| YOUR OBJECTIVE |
What you need to produce from the material below is an exact transcription of the lines from the one with "The starting nanobody, numbered" through the one with "Co-folded model of", both included, and no other line.

= = = = =

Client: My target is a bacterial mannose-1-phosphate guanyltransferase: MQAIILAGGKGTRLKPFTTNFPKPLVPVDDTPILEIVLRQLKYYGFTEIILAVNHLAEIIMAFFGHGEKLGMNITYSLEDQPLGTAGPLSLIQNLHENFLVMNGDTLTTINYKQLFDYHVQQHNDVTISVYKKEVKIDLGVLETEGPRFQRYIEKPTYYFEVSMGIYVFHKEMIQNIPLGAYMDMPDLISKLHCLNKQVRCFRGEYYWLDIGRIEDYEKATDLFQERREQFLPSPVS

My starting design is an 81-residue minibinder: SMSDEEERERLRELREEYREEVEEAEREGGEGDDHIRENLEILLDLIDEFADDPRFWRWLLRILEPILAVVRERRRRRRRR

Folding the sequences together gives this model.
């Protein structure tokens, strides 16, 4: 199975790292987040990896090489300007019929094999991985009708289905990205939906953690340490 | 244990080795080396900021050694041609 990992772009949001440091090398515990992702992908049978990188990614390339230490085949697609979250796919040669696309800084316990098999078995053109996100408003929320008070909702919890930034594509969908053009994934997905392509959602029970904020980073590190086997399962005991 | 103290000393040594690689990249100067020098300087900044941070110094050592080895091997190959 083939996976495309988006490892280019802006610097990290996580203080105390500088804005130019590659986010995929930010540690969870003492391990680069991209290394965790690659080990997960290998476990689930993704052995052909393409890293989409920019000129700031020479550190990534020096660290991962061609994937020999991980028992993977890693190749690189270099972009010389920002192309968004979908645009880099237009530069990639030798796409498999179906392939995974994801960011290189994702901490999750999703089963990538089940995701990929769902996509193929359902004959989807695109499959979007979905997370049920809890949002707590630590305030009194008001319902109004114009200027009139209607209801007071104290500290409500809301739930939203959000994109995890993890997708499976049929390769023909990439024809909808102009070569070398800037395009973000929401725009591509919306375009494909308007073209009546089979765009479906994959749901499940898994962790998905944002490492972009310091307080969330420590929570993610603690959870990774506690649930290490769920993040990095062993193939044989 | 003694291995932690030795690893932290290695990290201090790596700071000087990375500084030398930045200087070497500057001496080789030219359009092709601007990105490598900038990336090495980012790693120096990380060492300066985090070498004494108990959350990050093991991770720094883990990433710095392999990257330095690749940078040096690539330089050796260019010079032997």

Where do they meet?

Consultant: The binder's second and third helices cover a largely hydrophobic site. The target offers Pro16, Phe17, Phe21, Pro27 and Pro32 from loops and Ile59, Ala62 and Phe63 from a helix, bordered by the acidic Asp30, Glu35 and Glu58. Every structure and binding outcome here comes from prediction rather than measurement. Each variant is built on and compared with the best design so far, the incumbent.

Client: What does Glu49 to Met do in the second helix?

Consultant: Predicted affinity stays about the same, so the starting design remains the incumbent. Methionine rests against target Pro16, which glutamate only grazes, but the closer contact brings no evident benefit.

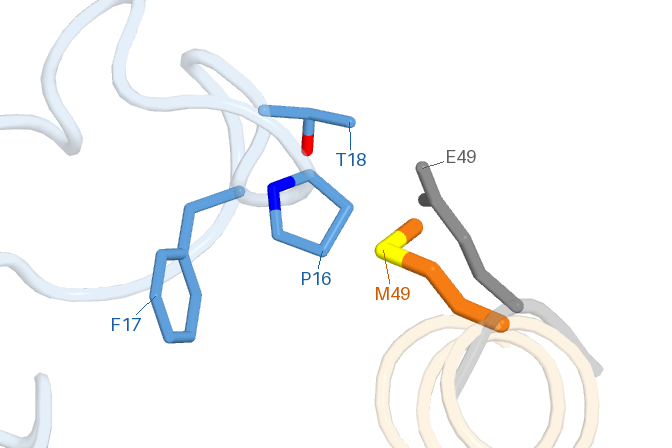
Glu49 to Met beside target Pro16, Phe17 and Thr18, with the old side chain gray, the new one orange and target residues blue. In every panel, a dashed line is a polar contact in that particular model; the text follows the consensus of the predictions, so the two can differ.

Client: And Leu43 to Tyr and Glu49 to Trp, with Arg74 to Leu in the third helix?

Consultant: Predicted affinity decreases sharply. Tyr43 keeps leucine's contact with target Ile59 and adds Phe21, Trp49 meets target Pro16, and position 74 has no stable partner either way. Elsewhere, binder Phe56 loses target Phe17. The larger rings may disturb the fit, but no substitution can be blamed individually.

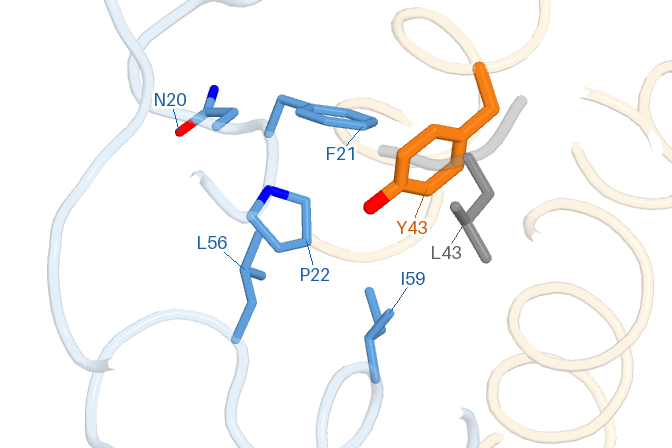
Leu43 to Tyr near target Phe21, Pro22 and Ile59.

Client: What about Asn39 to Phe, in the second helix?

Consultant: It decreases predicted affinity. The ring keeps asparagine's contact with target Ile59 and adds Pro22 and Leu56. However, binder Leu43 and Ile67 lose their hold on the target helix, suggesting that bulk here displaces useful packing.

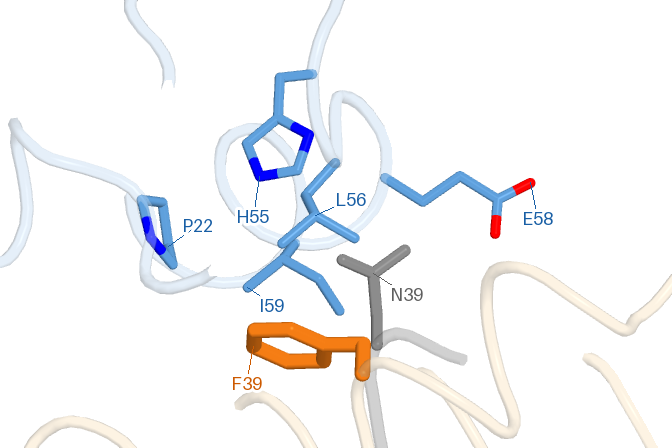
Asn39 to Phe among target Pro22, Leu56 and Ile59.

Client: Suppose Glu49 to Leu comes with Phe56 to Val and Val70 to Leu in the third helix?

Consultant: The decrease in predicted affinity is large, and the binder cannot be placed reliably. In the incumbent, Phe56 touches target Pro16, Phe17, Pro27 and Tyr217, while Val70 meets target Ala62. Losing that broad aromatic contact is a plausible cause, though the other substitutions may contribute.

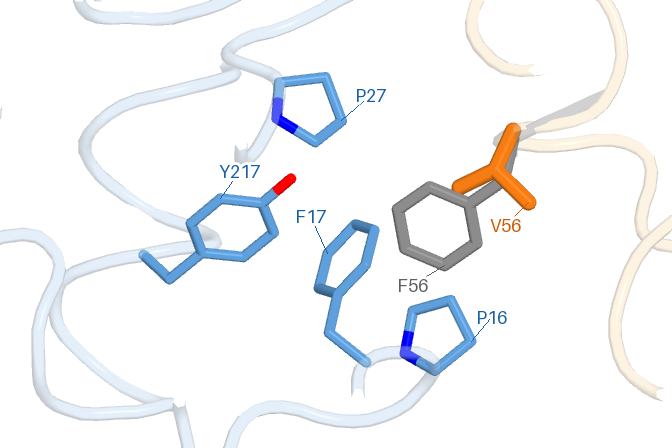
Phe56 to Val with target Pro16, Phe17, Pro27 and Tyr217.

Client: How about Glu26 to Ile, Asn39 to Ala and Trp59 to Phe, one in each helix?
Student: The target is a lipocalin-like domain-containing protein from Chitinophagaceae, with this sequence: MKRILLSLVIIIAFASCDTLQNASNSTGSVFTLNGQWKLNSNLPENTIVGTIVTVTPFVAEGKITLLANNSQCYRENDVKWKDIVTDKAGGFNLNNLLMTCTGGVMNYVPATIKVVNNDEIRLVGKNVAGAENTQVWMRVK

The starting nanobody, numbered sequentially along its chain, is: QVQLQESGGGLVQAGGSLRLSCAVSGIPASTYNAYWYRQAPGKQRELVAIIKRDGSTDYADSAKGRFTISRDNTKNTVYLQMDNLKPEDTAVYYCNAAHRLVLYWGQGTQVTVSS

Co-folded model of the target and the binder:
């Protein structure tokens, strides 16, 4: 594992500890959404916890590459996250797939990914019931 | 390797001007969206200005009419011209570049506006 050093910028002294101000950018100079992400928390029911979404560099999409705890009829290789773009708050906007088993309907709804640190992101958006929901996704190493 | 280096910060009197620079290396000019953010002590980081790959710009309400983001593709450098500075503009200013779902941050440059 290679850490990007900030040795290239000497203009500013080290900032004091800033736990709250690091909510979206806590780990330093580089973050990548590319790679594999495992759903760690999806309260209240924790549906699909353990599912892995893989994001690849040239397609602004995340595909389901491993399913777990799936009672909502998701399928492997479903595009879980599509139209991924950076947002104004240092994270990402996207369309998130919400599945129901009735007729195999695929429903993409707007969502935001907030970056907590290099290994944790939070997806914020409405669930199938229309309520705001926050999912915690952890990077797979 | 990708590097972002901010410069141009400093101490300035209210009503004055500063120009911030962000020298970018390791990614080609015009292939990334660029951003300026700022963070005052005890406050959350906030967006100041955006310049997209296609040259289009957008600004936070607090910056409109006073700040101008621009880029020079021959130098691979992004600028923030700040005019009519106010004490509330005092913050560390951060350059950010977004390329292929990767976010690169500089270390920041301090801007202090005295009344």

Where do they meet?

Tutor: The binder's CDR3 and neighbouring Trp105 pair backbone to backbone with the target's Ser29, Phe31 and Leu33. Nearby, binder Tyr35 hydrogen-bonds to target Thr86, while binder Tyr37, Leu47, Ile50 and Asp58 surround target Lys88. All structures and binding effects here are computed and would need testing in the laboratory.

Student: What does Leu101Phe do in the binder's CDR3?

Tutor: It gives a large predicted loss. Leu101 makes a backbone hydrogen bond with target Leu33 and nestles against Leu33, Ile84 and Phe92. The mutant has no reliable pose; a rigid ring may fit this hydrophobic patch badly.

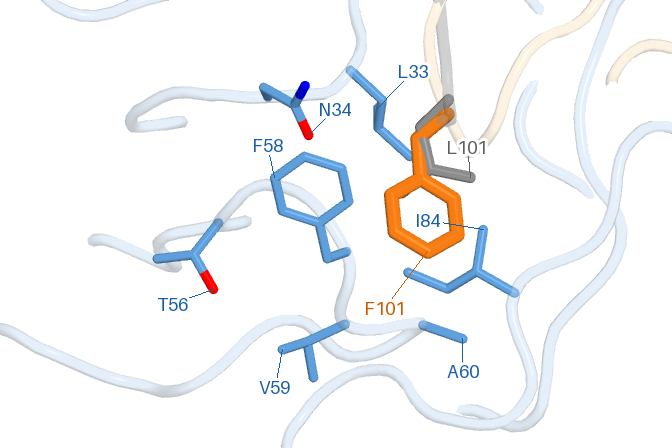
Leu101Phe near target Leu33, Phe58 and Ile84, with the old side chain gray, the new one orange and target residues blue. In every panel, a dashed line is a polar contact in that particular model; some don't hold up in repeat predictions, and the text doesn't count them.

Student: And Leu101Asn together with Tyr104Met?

= = = = =

| REPLY TO THE EXERCISE |
The starting nanobody, numbered sequentially along its chain, is: QVQLQESGGGLVQAGGSLRLSCAVSGIPASTYNAYWYRQAPGKQRELVAIIKRDGSTDYADSAKGRFTISRDNTKNTVYLQMDNLKPEDTAVYYCNAAHRLVLYWGQGTQVTVSS

Co-folded model of the target and the binder:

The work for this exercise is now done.